La mairie de Téhéran a estimé qu’environ vingt millions de personnes assisteraient à la procession principale à travers la capitale, la qualifiant de plus grand rassemblement de l’histoire de la ville. Ce chiffre, considérable même en tenant compte de l’exagération habituelle des estimations officielles iraniennes, traduit la volonté du régime de transformer ce deuil en démonstration de cohésion nationale après des mois de guerre et de répression.

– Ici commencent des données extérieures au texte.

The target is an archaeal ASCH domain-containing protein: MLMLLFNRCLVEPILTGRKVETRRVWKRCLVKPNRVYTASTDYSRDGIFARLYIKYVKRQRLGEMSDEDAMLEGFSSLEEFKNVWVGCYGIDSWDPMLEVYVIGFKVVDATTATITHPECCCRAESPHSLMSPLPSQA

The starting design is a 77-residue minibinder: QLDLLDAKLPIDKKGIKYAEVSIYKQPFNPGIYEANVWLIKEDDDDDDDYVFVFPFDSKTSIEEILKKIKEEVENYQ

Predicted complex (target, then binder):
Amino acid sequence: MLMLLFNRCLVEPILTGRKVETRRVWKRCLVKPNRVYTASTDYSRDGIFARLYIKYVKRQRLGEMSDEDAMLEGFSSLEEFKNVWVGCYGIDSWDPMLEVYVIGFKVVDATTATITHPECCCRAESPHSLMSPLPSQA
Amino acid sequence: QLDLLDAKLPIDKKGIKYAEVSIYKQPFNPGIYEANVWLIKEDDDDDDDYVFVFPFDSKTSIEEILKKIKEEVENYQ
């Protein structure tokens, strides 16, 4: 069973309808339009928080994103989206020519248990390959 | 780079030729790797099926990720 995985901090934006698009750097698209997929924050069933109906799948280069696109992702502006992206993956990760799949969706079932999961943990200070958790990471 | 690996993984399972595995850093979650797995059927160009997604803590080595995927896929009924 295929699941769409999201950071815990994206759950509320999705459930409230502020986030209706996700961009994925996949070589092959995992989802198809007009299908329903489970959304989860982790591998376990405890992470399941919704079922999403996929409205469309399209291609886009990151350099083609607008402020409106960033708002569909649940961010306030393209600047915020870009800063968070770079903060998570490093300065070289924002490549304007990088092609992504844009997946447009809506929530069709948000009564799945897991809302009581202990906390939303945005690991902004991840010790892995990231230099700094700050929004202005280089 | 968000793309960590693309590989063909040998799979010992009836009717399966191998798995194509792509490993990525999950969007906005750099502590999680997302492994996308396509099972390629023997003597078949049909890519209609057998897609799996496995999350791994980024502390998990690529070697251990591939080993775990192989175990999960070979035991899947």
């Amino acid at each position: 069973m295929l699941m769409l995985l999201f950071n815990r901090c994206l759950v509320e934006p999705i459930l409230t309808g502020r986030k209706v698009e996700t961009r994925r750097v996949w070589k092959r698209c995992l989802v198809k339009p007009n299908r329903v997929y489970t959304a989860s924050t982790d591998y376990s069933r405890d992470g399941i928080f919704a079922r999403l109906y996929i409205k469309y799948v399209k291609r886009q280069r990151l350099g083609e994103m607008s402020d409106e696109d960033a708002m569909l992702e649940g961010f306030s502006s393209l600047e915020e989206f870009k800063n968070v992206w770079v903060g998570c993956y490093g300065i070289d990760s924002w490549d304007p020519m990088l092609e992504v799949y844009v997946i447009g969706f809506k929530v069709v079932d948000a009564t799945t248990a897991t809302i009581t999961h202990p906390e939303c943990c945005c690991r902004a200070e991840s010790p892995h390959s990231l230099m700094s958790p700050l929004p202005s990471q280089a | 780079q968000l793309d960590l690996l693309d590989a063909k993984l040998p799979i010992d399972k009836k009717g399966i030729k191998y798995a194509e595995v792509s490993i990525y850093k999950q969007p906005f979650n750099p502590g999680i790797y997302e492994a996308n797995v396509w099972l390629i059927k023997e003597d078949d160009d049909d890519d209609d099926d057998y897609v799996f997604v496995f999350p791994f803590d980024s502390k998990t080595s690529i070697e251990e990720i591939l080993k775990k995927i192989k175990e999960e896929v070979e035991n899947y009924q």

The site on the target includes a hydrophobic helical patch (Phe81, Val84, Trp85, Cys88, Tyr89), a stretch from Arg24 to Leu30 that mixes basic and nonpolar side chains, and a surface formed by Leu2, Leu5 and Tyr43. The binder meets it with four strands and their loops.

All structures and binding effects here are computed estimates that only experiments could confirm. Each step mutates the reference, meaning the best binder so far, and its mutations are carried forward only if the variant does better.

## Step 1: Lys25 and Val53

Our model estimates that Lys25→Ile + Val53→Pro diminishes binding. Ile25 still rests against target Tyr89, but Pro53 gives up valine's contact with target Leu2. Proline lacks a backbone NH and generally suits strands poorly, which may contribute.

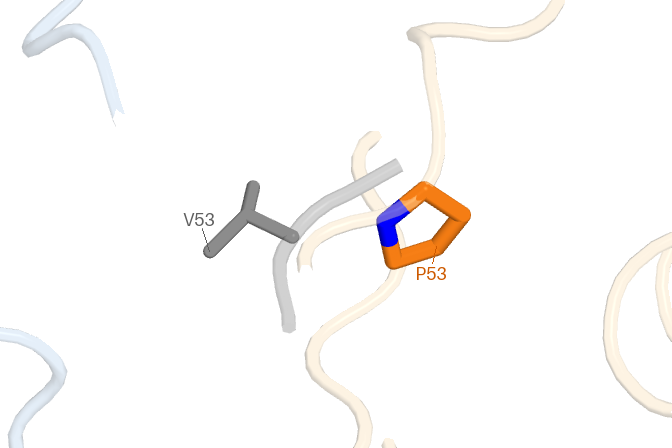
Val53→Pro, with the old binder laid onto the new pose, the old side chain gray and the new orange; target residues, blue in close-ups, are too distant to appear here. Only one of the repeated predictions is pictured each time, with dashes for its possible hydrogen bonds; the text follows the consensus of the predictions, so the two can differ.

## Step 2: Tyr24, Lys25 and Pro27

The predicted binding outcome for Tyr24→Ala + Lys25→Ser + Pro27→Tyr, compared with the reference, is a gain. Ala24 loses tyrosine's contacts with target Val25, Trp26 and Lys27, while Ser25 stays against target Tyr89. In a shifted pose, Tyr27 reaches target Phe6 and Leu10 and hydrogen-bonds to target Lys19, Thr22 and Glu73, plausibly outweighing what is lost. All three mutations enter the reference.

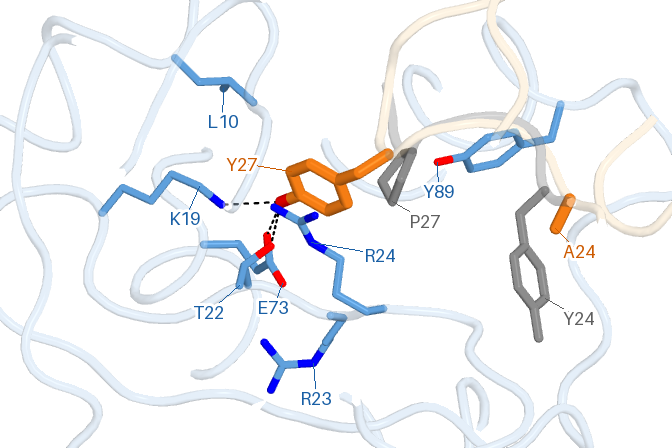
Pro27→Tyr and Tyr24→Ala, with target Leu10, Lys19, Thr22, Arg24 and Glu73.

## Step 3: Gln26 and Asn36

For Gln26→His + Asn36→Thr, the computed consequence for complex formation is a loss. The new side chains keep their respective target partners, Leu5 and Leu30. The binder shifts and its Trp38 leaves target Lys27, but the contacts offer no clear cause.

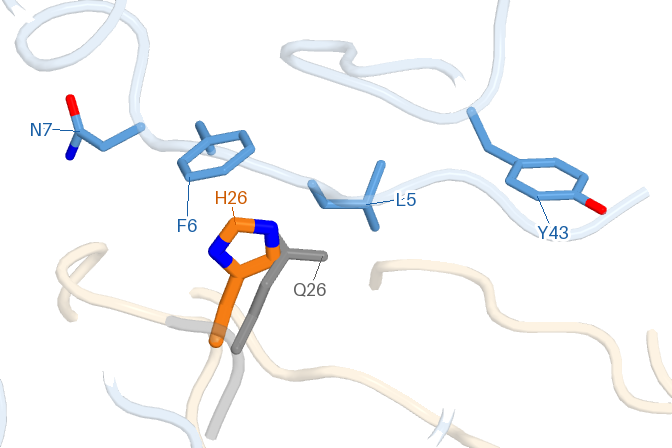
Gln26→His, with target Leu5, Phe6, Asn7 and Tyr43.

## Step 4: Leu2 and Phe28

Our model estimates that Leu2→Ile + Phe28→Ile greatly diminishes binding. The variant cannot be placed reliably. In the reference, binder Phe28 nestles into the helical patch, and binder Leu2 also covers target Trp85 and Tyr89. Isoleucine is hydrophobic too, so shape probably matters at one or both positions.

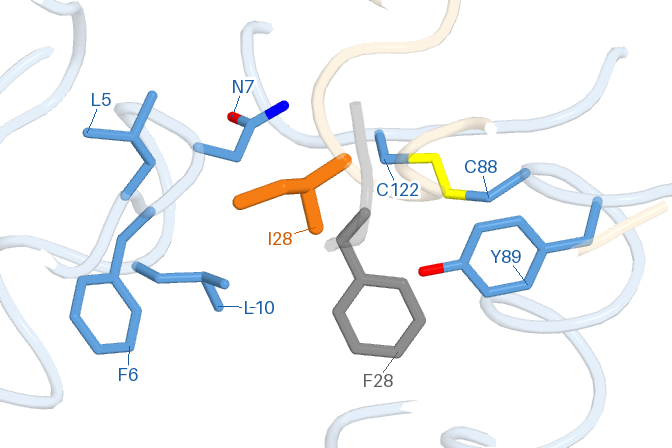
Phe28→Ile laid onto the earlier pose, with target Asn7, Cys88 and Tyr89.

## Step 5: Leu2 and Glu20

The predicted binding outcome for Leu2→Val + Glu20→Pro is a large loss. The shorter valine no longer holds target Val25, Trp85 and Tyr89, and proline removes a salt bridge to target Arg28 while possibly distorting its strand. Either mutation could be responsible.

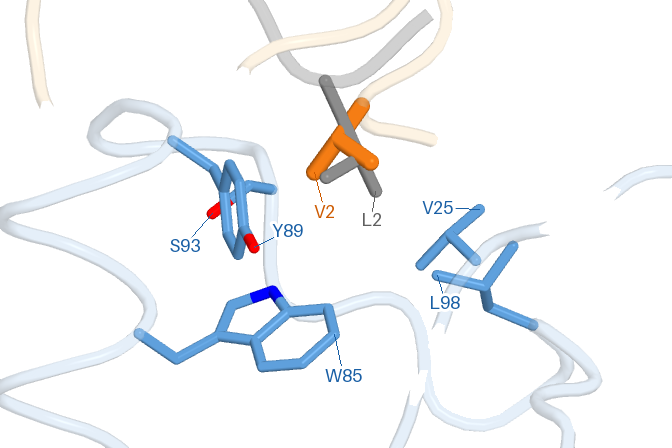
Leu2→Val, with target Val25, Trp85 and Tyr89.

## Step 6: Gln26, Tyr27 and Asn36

Une procession de dix kilomètres entre deux places historiques

La procession principale s’est déroulée sur un trajet de dix kilomètres entre la place Imam Hossein et la place Azadi, cette dernière étant le théâtre des rassemblements les plus marquants de l’histoire iranienne récente, de la révolution de 1979 aux plus grandes manifestations de contestation du régime. Le choix de ce parcours n’est pas anodin : il ancre symboliquement les funérailles de Khamenei dans la continuité des grands moments fondateurs de la République islamique.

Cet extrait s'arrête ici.